10. If the DEFAULTIF clause is not satisfied, or if there is no DEFAULTIF clause, then SQL*Loader sets the field with the evaluated value from Step 1.

The order in which SQL*Loader operates could cause results that you do not expect. For example, the DEFAULTIF clause may look like it is setting a numeric field to NULL rather than to 0.

When a data file created on one platform is to be loaded on a different platform, the data must be written in a form that the target system can read.

For example, if the source system has a native, floating-point representation that uses 16 bytes, and the target system's floating-point numbers are 12 bytes, then the target system cannot directly read data generated on the source system.

The best solution is to load data across an Oracle Net database link, taking advantage of the automatic conversion of data types. This is the recommended approach, whenever feasible, and means that SQL*Loader must be run on the source system.
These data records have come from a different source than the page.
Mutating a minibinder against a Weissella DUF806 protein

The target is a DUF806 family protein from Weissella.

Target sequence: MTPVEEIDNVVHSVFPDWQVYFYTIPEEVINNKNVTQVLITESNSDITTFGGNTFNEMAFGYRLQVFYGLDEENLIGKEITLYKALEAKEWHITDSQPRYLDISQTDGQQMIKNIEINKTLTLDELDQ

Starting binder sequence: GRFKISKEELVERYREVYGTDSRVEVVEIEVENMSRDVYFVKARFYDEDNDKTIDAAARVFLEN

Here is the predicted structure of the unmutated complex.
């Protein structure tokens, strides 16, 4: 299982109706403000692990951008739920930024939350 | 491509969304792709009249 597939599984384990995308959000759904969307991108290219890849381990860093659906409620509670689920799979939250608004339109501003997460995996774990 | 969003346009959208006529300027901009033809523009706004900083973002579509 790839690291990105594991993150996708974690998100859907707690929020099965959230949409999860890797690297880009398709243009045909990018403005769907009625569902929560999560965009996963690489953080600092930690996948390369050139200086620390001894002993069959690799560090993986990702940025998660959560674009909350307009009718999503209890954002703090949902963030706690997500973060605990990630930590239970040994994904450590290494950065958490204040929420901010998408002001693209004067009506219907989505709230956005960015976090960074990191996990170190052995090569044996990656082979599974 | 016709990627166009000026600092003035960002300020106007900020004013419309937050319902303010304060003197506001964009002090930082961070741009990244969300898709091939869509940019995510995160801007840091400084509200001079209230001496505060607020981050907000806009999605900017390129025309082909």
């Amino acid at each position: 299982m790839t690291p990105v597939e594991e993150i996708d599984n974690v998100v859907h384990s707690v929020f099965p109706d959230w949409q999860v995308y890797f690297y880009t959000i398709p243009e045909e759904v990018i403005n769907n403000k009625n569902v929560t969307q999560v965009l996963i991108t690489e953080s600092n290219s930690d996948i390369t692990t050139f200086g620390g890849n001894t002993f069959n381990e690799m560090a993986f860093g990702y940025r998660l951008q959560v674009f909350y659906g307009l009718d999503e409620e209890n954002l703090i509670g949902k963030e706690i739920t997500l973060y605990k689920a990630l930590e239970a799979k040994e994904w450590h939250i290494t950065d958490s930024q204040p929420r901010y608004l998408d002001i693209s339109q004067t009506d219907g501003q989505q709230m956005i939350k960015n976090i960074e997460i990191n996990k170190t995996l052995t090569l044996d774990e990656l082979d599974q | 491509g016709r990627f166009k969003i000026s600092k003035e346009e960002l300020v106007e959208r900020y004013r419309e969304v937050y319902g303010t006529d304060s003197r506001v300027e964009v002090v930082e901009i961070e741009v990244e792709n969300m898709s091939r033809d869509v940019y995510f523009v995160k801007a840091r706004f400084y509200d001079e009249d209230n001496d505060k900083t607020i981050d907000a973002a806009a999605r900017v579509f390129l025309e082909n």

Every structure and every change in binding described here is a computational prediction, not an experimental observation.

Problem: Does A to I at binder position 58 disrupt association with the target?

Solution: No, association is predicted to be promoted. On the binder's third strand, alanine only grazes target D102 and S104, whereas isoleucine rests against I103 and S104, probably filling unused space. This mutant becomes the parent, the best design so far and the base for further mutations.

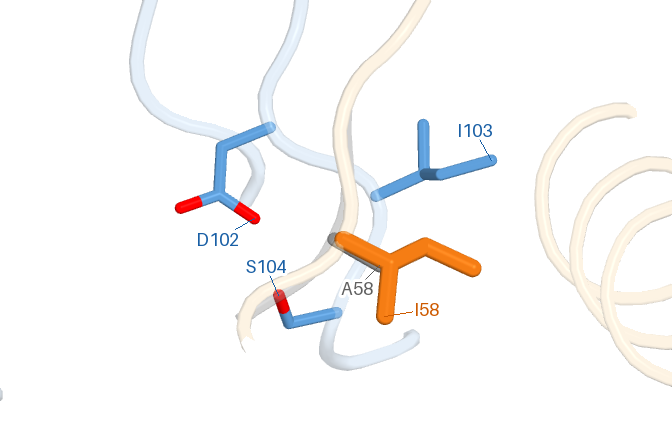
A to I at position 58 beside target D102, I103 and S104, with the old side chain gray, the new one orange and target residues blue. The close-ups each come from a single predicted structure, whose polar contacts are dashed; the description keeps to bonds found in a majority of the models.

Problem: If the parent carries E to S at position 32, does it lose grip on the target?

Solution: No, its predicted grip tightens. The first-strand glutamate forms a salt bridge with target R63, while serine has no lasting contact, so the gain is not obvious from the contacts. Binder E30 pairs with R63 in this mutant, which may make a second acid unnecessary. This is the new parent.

Problems with interplatform loads typically occur with native data types. In some situations, it is possible to avoid problems by lengthening a field by padding it with zeros, or to read only part of the field to shorten it (for example, when an 8-byte integer is to be read on a system that uses 4-byte integers, or the reverse). Note, however, that incompatible data type implementation may prevent this.

If you cannot use an Oracle Net database link and the data file must be accessed by SQL*Loader running on the target system, then it is advisable to use only the portable SQL*Loader data types (for example, CHAR, DATE, VARCHARC, and numeric EXTERNAL). Data files written using these data types may be longer than those written with native data types. They may take more time to load, but they transport more readily across platforms.

If you know in advance that the byte ordering schemes or native integer lengths differ between the platform on which the input data will be created and the platform on which SQL*loader will be run, then investigate the possible use of the appropriate technique to indicate the byte order of the data or the length of the native integer. Possible techniques for indicating the byte order are to use the BYTEORDER parameter or to place a byte-order mark (BOM) in the file. Both methods are described in Byte Ordering. It may then be possible to eliminate the incompatibilities and achieve a successful cross-platform data load. If the byte order is different from the SQL*Loader default, then you must indicate a byte order.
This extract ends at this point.